Recently I spent three weeks in France enjoying a spiritual exploration of earth energies and special sites. In ancient churches I gazed at statues of a mother and child, the great emblem of the fecund feminine nature of the Earth. I wondered if the dark or Black Madonna statues originally represented Isis and Osiris, the great goddess and her child of the Egyptian religion. Many of the symbols and names are the same, but then Catholicism has always been able to accept and integrate the native cultures of the people it converted to Christianity. In a little church in Cucugnan not far from the Spanish border Wendy showed us an exquisite pregnant Madonna.
I grew up in the Anglican church, not as austere as some, but definitely lacking any trace of the feminine aspect of the Divine. We were all horrified by the idea of Catholics worshipping Mary, and very suspicious of bleeding hearts, saints, grottos and all things Catholic. I was told not to speak to children who wore brown shoes, they were the Catholics. I loved sunday school, I sang all the choruses, collected the stamps, coloured the drawings. I had faith that Jesus would save me. The trinity, the old man, the young man and the ghost, hmmm.
In my family life I had no feminine warmth, since my mother suffered from depression, and her mother before her. The closest I came to finding a feminine symbol was an angel, and I dressed as an angel for the Christmas play when I was six. Surely with those long white robes angels must be girls. However I knew Michael was not a girl’s name, although perhaps Gabriel could be. Of course I wished I was a boy, and preferred boy’s activities.
The bible stories I knew seemed to be about passive women, who quietly accepted their fate and thanked God for it. Like Mary when the angel told her she would have a child. There were no images of vital vibrant powerful women, of leaders or teachers, or skills. In fact the only skills women had in my bible stories were in keeping house and bearing children.
I did not know what I was missing, but many years later I gravitated to a Christian women’s group where I met strong independent women from diverse backgrounds. I absorbed their strength, laughter and wisdom. The whole focus was still on the male God, but somehow as I delved into the bible as an adult I began to see some feminine images. I fancied that the Holy Spirit was perhaps feminine, and Sophia, who was with God in the beginning when he breathed life into the world was definitely feminine.

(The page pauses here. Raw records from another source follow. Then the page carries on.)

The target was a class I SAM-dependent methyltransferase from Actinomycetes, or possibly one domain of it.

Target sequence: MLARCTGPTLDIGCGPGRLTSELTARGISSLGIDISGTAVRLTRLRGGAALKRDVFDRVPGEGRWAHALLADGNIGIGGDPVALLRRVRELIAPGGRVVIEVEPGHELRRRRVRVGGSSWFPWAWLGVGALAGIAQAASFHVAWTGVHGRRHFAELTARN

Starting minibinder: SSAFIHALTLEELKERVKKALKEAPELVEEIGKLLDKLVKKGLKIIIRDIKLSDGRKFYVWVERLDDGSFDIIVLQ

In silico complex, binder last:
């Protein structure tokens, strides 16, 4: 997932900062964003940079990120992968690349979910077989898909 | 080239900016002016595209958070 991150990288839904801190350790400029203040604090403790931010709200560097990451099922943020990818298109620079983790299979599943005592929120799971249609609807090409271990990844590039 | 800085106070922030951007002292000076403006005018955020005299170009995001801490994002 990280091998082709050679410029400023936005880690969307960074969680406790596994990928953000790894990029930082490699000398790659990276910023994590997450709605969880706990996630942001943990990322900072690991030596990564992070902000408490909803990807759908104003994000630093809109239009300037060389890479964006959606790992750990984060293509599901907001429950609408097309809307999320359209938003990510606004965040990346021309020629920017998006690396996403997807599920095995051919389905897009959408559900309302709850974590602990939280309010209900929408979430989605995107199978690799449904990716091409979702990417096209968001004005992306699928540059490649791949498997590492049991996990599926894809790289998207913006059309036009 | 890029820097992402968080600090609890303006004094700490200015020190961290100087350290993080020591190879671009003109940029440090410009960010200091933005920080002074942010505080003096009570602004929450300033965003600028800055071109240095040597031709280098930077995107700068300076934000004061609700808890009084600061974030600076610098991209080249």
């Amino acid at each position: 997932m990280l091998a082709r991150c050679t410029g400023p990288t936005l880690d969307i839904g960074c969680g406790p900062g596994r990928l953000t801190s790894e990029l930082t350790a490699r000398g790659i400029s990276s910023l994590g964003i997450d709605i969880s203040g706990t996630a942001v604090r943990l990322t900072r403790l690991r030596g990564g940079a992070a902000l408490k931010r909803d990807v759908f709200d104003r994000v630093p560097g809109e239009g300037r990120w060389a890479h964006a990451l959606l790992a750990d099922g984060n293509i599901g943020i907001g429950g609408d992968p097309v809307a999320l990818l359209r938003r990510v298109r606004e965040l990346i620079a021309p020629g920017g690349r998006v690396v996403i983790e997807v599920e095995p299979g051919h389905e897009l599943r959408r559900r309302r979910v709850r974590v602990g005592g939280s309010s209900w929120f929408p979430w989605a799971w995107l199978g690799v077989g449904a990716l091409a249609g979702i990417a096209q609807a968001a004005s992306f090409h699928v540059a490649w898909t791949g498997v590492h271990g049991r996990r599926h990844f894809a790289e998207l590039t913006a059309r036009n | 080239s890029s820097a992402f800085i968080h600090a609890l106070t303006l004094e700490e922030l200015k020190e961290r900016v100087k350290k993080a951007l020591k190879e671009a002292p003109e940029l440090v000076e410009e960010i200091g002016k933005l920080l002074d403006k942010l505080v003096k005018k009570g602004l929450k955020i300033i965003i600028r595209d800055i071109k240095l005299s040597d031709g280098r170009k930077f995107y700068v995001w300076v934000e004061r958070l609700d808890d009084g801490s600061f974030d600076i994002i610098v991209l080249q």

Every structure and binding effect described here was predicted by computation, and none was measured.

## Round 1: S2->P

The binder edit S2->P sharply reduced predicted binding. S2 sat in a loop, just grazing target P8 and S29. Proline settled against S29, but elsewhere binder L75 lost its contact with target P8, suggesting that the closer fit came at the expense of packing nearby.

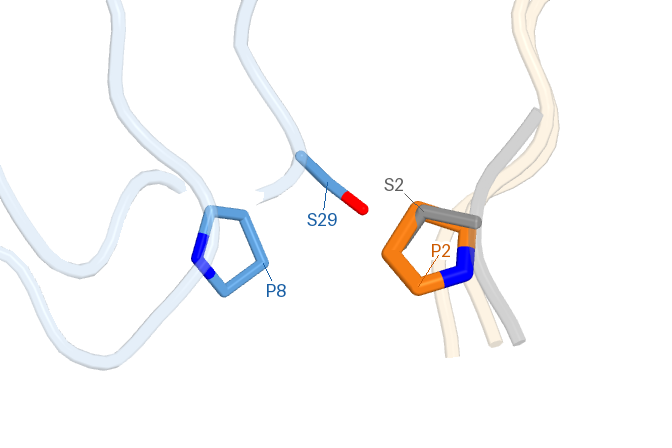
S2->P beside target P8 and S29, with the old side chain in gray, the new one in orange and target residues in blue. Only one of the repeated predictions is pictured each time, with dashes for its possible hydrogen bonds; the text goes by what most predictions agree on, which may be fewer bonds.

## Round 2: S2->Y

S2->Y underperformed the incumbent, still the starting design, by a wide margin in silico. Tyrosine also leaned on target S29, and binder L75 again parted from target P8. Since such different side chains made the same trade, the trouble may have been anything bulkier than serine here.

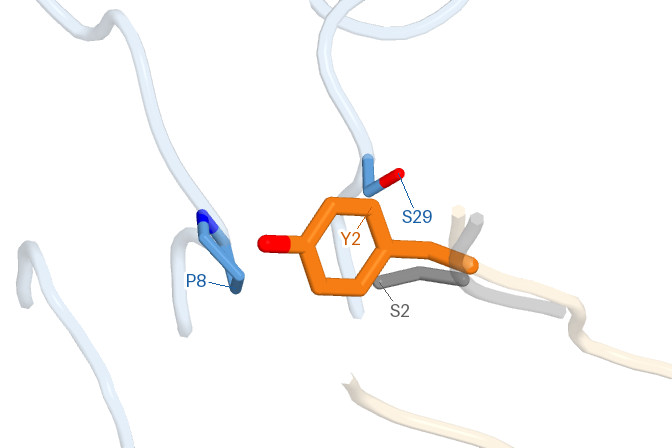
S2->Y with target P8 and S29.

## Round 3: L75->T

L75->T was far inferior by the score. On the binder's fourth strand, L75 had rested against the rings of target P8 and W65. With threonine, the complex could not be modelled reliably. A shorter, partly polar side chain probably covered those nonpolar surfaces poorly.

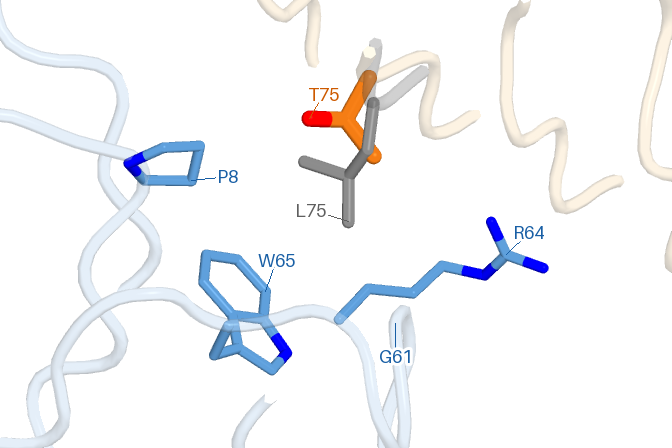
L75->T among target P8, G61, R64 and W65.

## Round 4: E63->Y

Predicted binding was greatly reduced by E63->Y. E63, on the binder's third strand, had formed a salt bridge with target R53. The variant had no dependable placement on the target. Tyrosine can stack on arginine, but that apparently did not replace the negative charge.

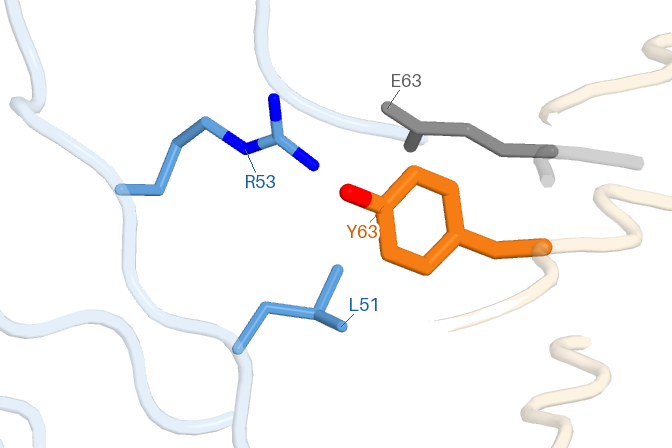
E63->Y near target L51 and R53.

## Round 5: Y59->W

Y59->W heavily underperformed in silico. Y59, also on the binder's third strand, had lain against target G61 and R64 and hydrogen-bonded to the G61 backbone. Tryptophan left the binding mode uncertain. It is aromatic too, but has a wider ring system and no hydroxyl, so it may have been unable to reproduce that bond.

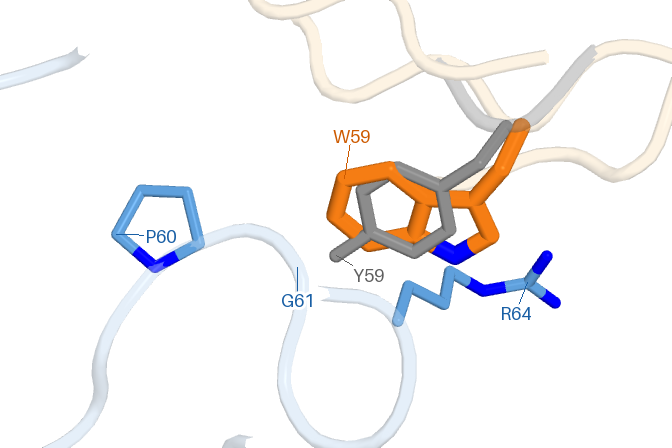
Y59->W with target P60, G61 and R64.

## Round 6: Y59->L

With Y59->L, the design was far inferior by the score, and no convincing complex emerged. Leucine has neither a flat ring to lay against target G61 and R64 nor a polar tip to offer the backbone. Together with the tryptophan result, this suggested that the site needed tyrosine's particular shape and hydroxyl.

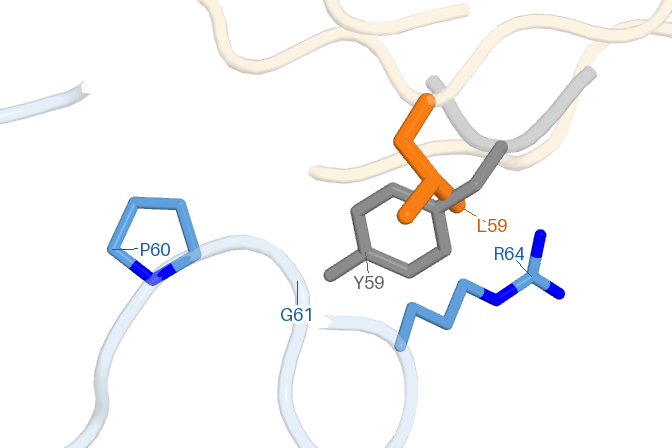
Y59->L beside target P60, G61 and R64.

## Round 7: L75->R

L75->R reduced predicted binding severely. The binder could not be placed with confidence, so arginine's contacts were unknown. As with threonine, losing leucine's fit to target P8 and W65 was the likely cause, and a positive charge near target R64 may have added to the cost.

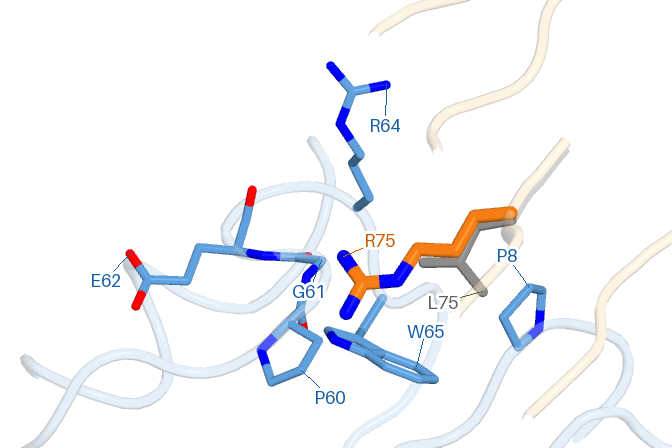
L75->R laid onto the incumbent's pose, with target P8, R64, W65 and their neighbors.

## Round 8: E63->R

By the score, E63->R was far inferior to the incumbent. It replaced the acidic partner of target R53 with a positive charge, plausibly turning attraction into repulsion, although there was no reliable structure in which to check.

I discovered a verse in the book of Ruth that thrilled me deeply “the King’s daughter is all glorious within” and I saw myself full of radiant light, at one with the Divine, indeed filled with the glorious presence of the Holy Spirit. I wondered about the Shekhinah glory of God, the presence of the Divine, and felt myself often in this numinous light.
Eventually I had to leave the big charismatic church I was attending because it was so male dominated. Women were subservient to men, even my friend who was a wise woman and skilled teacher. I was not welcome since my husband did not attend. The church began to look like an American commercial enterprise, all out for growth and profit. Whatever it could offer me was over.
Next I began reading feminist theology, although of interest intellectually it was no comfort spiritually. It was at this time that I read the words of Miriam-Rose Ungunmerr-Bauman and named our land Dadirri. Both my husband and I could feel the sweet energy in the land. I had a way to go, and a lot of healing to accomplish before I was ready to meet the Divine Feminine again.
Looking back now I see how the post-war white anglo world was blind to the Feminine, how they came to ravage, poison and destroy so much of our beautiful planet. They only had a vision of the conquering and subduing male God taking dominion and profit from anywhere it could be found. Perhaps nations that acknowledged the Madonna/Goddess have not done so much damage?